Almaghamsi A M, Yeung C K
Division of Nephrology, University of British Columbia, Vancouver Hospital, Canada.
Clin Nephrol. 1997 Jul;48(1):52-3.
Severe metabolic acidosis in the setting of alcoholism raises diagnostic and therapeutic problems [Levinsky 1994]. Alcoholic ketoacidosis and toxic alcohol ingestion can be difficult to distinguish on initial presentation [Litovitz 1986]. A high osmolal gap associated with increased anion gap acidosis is said to be indicative of toxic alcohol poisoning though this is not at all specific [Salem and Mujais 1992]. Invasive therapeutic manoeuvers as for toxic alcohol poisoning have been recommended empirically before toxicological confirmation when very high osmolarity gaps are reached. Herein, we report two cases of high anion gap metabolic acidosis with very high osmolal gap due to alcoholic ketoacidosis without any evidence of toxic alcohol ingestion.

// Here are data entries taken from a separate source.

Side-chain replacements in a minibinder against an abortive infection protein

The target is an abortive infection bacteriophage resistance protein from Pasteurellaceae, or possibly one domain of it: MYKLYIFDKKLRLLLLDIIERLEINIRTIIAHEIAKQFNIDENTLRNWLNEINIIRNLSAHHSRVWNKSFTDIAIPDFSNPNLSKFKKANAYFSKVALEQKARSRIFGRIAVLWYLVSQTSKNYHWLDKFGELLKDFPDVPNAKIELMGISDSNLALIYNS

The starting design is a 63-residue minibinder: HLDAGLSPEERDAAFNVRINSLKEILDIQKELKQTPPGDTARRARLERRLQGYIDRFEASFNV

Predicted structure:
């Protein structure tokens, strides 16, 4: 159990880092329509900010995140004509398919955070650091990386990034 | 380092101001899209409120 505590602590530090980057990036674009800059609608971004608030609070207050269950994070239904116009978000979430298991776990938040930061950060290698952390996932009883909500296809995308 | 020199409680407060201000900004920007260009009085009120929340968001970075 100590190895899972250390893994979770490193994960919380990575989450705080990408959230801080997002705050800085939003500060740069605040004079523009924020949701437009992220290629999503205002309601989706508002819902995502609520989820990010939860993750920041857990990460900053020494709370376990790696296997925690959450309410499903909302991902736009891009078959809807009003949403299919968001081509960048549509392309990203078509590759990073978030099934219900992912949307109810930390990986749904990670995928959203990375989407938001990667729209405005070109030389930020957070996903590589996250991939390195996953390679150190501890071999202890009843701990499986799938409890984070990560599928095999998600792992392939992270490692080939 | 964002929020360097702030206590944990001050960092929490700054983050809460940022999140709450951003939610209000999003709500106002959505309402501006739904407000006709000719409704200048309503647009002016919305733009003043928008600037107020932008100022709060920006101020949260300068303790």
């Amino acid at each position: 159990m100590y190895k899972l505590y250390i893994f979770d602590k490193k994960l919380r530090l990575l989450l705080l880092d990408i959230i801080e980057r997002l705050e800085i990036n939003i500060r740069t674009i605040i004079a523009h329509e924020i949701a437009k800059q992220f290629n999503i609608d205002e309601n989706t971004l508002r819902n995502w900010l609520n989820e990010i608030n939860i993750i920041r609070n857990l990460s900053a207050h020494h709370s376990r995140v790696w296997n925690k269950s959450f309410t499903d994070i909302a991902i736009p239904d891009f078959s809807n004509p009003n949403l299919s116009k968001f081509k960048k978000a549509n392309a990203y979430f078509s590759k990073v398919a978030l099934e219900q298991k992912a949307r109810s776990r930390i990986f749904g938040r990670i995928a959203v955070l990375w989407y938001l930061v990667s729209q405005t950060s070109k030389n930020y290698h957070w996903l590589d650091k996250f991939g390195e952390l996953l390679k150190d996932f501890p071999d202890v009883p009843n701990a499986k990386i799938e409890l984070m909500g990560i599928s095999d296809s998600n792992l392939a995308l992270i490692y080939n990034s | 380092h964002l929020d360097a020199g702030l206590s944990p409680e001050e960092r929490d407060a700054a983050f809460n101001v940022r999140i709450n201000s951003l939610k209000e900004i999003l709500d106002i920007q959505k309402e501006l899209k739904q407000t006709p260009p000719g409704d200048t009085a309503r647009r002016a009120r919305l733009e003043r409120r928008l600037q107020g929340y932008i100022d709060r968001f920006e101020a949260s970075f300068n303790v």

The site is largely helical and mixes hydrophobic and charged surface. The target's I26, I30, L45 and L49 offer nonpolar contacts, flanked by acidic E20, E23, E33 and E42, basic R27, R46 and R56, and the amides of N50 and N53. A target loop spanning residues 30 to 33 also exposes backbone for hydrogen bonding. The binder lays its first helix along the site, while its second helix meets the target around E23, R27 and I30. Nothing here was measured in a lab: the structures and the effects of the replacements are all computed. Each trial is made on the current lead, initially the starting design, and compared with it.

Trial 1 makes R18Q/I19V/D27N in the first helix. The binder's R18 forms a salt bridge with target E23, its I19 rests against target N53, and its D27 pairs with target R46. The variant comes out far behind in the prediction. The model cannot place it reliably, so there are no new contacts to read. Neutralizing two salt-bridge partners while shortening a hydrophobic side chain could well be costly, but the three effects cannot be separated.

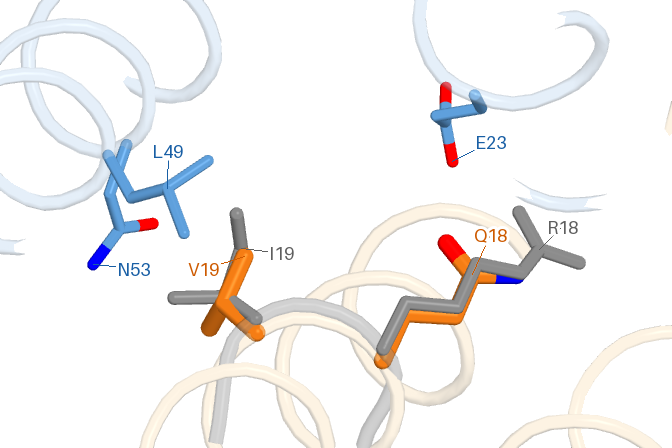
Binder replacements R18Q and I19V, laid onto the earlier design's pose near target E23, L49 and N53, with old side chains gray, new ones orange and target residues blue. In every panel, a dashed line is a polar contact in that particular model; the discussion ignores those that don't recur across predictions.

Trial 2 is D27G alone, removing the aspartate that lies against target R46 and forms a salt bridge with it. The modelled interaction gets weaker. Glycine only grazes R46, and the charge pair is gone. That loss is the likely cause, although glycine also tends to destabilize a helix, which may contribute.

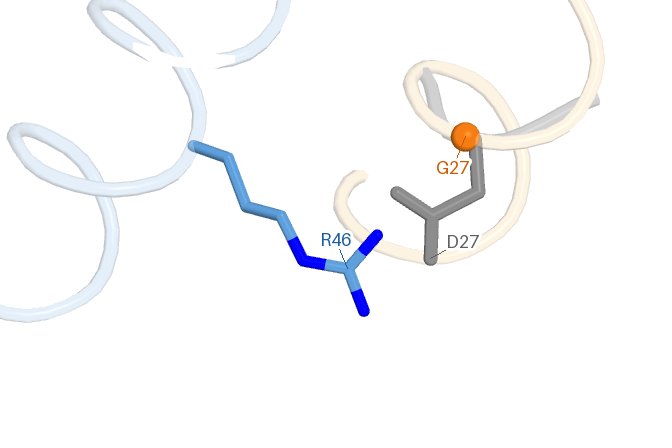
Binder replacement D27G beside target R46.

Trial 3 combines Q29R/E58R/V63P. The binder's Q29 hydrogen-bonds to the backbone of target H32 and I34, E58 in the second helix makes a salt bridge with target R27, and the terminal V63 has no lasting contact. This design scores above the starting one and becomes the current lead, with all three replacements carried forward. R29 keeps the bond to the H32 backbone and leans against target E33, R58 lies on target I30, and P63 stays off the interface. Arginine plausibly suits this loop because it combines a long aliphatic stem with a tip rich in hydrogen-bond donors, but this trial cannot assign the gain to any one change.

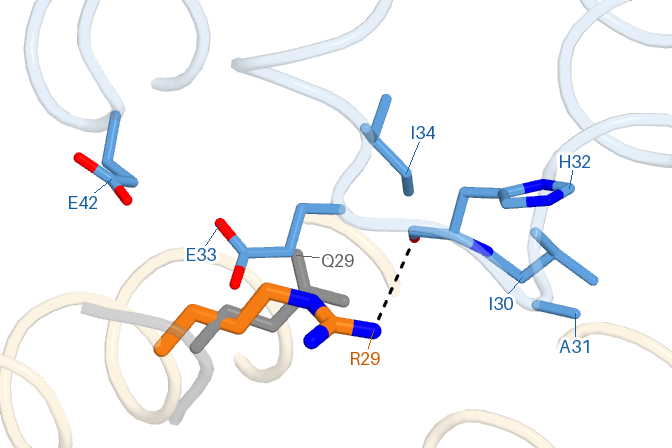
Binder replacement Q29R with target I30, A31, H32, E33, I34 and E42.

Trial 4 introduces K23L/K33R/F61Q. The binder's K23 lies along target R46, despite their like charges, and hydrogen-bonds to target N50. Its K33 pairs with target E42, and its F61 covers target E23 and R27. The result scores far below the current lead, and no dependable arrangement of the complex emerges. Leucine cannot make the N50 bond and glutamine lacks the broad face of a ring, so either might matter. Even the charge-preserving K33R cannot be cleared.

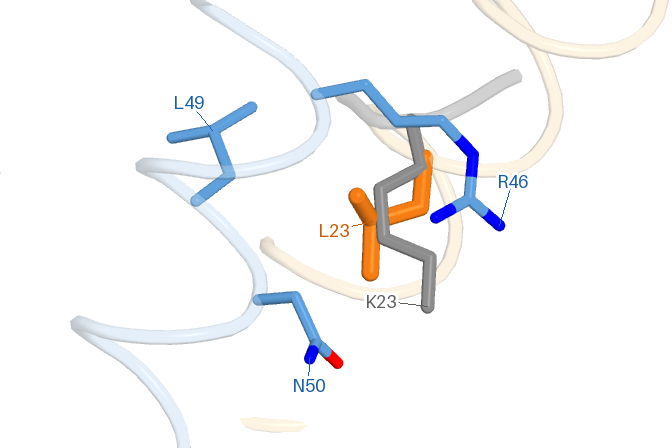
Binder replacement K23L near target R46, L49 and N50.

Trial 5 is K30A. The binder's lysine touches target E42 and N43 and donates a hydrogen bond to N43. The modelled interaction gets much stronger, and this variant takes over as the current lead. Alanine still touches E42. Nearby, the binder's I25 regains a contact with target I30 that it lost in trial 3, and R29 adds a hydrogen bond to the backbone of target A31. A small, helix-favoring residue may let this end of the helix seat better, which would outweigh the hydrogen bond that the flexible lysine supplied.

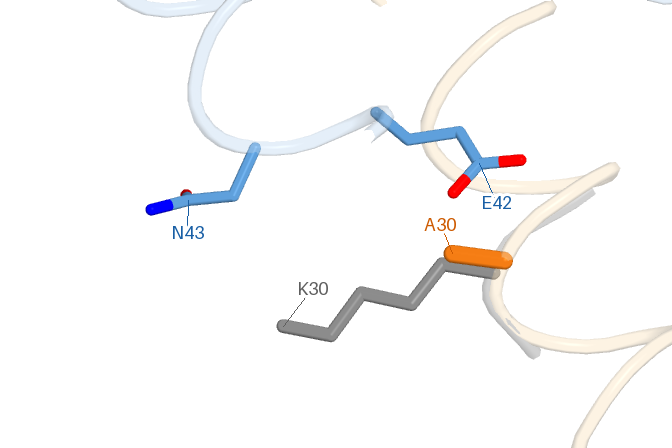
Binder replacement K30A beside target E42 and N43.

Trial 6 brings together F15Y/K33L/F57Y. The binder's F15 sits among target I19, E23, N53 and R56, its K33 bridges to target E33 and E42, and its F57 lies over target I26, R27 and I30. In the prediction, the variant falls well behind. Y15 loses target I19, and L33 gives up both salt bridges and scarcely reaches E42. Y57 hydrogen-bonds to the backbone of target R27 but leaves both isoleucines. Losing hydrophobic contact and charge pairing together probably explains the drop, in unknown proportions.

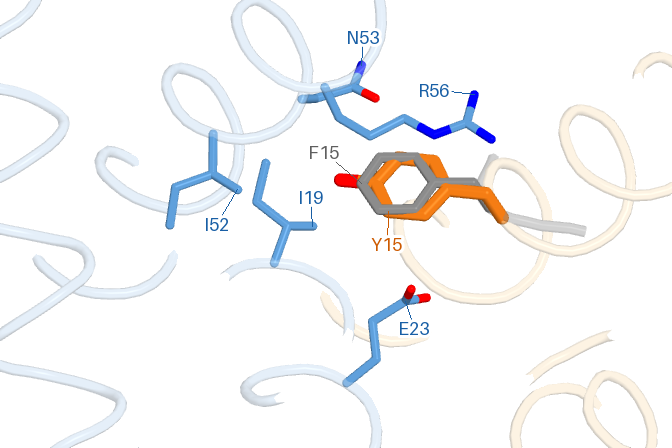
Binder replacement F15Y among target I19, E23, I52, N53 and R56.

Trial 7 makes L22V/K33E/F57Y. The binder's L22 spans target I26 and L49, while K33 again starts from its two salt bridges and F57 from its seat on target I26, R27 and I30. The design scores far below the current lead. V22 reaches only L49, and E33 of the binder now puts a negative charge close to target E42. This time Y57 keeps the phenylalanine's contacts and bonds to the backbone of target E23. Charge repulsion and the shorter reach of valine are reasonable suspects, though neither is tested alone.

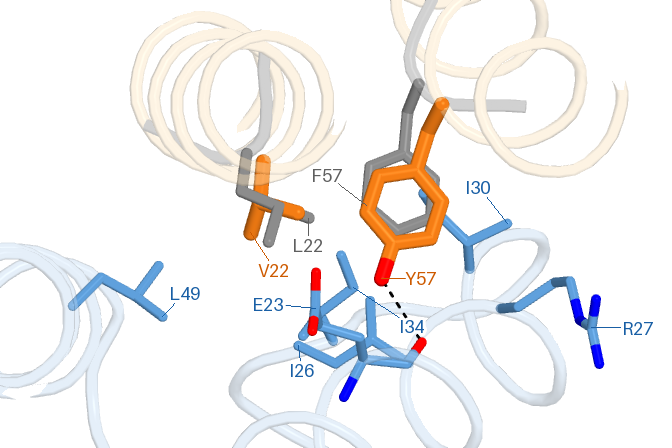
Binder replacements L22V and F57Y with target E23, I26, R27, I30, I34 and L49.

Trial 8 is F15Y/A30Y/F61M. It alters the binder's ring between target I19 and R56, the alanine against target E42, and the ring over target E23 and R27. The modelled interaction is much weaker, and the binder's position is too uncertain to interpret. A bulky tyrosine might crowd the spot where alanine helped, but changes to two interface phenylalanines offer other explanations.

酒精中毒情况下的严重代谢性酸中毒会引发诊断和治疗方面的问题[莱文斯基,1994年]。酒精性酮症酸中毒和有毒酒精摄入在初次就诊时可能难以区分[利托维茨,1986年]。与阴离子间隙酸中毒增加相关的高渗摩尔间隙据说提示有毒酒精中毒,尽管这一点根本不具有特异性[塞勒姆和穆贾伊斯,1992年]。当达到非常高的渗透压间隙时,在毒理学确认之前,根据经验推荐采取针对有毒酒精中毒的侵入性治疗措施。在此,我们报告两例因酒精性酮症酸中毒导致高阴离子间隙代谢性酸中毒且伴有非常高渗摩尔间隙的病例,未发现任何有毒酒精摄入的证据。